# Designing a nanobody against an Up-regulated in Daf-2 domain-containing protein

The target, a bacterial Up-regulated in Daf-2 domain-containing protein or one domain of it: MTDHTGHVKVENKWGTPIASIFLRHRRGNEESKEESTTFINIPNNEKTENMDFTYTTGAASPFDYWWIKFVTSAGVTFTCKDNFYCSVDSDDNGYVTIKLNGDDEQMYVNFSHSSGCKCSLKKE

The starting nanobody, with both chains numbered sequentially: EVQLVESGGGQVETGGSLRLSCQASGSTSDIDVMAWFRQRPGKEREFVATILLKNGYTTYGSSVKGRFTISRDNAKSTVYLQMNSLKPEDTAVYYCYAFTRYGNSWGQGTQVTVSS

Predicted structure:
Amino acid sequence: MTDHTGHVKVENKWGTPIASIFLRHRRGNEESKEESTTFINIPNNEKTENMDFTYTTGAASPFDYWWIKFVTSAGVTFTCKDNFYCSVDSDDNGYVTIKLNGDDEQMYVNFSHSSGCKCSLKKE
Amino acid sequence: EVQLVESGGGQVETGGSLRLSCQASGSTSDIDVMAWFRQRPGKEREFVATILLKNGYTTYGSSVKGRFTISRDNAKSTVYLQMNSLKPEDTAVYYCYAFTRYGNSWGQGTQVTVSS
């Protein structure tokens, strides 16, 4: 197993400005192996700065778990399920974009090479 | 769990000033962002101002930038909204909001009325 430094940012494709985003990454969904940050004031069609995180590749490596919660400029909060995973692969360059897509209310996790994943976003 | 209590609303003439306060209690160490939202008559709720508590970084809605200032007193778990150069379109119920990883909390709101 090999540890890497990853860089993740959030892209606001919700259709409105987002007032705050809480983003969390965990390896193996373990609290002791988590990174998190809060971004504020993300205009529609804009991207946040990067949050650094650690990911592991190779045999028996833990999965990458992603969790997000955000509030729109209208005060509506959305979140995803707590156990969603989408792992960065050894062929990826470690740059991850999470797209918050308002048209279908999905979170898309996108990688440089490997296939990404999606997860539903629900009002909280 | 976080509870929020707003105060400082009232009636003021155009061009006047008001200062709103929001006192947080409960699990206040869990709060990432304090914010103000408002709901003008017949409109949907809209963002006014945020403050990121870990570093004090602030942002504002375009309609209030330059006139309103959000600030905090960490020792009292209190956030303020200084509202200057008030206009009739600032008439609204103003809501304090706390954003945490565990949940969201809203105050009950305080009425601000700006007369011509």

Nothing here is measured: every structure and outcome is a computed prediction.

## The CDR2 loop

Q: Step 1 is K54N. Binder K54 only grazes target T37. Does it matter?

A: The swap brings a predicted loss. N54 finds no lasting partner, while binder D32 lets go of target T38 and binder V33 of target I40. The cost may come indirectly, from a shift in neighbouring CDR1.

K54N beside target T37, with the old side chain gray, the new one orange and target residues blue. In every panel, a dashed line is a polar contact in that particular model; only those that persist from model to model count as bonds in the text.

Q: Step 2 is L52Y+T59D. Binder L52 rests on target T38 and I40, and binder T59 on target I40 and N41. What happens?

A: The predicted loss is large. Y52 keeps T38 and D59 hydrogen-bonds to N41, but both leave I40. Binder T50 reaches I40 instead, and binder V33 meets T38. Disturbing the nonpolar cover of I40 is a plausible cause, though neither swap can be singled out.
__________
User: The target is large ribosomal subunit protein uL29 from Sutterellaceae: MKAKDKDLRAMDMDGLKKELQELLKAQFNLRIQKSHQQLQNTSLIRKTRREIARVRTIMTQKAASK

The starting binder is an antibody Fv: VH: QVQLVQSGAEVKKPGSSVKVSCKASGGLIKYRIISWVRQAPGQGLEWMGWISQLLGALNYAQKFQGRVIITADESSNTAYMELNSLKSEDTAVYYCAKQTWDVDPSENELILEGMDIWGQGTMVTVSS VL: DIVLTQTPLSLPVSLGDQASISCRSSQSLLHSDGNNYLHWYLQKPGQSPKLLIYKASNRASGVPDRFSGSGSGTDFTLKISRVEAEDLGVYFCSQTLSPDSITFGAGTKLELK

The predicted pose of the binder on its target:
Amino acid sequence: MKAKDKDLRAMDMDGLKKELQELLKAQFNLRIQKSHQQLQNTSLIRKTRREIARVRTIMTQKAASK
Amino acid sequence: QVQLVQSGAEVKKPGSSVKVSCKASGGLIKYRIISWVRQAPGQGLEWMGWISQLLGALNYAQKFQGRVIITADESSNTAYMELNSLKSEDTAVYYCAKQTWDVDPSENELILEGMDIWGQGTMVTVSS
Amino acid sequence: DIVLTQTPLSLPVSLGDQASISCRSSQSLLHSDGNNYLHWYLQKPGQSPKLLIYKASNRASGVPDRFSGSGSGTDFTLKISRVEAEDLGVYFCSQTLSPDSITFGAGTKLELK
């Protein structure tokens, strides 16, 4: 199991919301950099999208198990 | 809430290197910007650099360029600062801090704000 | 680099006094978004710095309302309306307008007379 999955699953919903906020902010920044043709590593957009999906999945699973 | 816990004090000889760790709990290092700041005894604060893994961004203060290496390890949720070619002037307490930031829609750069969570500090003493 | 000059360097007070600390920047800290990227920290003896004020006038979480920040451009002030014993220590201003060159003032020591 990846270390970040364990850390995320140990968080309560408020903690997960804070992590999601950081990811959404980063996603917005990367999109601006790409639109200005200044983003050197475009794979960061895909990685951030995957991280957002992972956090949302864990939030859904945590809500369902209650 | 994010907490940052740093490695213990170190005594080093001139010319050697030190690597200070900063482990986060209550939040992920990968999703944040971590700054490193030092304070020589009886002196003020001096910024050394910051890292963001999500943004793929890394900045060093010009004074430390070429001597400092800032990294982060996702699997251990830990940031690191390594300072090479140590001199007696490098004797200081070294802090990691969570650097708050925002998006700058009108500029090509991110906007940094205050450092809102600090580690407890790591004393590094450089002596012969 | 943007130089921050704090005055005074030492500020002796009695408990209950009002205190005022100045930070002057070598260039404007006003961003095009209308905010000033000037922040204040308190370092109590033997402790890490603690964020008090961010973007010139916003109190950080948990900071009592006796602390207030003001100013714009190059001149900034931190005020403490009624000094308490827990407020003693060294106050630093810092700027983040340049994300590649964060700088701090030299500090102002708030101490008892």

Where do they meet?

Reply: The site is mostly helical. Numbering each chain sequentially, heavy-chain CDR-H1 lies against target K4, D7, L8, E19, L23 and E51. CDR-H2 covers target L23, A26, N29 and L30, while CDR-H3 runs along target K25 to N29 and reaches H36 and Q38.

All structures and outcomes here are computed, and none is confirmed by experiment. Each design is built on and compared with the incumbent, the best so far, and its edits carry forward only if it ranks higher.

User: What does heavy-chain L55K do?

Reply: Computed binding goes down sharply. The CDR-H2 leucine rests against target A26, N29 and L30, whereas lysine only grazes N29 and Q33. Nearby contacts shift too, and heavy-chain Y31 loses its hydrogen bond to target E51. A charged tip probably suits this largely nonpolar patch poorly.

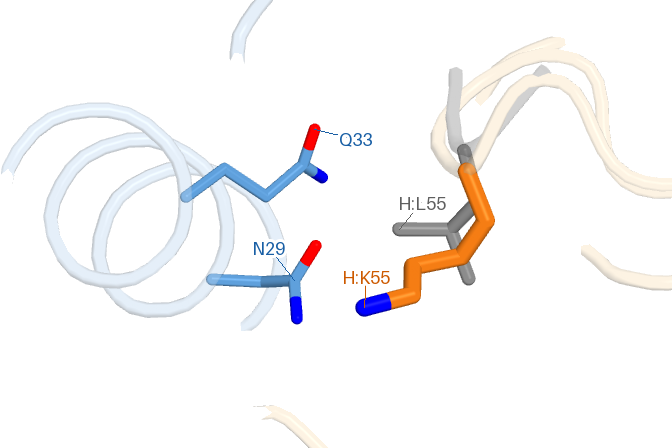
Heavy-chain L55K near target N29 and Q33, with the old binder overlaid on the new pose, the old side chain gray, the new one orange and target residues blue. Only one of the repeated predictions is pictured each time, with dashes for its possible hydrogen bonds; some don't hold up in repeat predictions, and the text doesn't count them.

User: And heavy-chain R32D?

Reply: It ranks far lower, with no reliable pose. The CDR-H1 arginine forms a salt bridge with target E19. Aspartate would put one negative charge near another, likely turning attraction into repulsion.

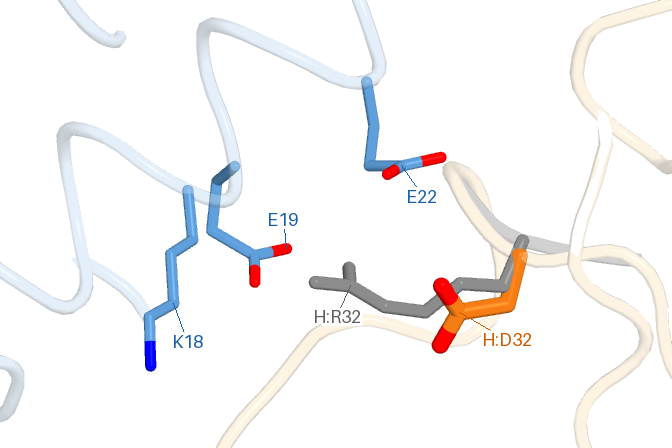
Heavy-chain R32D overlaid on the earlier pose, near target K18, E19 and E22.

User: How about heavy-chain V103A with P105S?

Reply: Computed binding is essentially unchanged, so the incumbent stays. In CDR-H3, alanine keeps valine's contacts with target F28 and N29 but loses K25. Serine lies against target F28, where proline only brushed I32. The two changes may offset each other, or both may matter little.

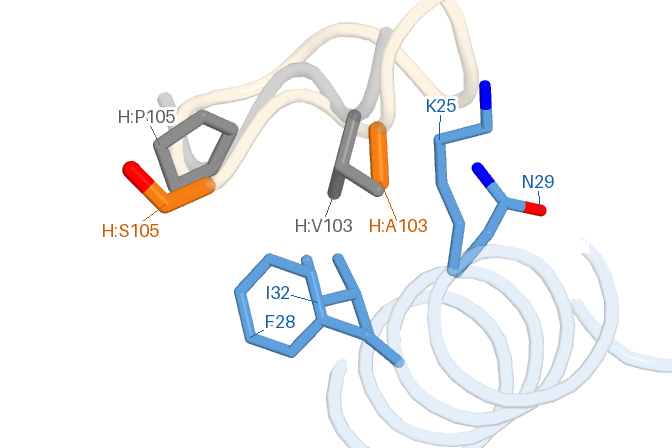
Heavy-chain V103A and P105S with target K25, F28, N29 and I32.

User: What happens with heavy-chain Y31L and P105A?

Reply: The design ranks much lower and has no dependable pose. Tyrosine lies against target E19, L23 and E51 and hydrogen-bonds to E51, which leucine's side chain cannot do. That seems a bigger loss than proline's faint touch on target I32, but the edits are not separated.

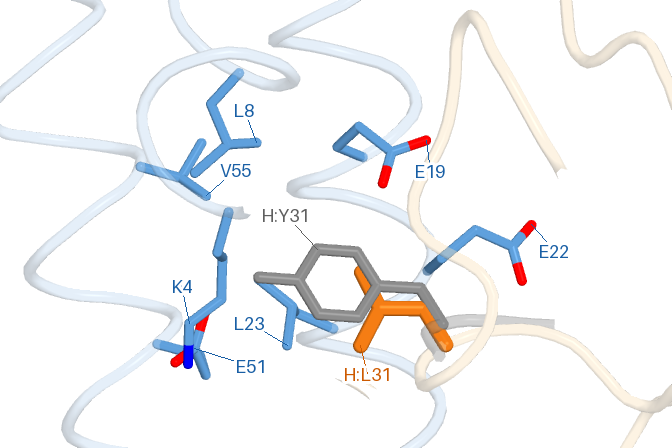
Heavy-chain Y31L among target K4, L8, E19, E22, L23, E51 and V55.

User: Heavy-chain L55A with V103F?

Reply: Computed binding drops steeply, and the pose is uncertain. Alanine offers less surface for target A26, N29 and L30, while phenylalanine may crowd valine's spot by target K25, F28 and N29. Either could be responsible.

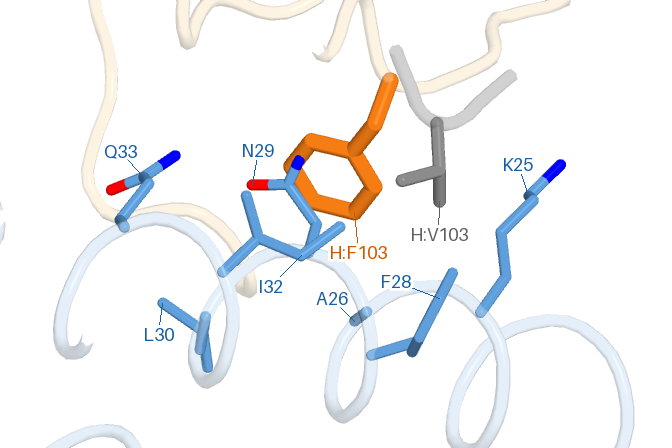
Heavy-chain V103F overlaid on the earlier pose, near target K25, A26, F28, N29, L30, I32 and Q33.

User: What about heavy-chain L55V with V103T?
__________
In the entries above, find every line holding the word "nanobody" and copy it out.

# Designing a nanobody against an Up-regulated in Daf-2 domain-containing protein
The starting nanobody, with both chains numbered sequentially: EVQLVESGGGQVETGGSLRLSCQASGSTSDIDVMAWFRQRPGKEREFVATILLKNGYTTYGSSVKGRFTISRDNAKSTVYLQMNSLKPEDTAVYYCYAFTRYGNSWGQGTQVTVSS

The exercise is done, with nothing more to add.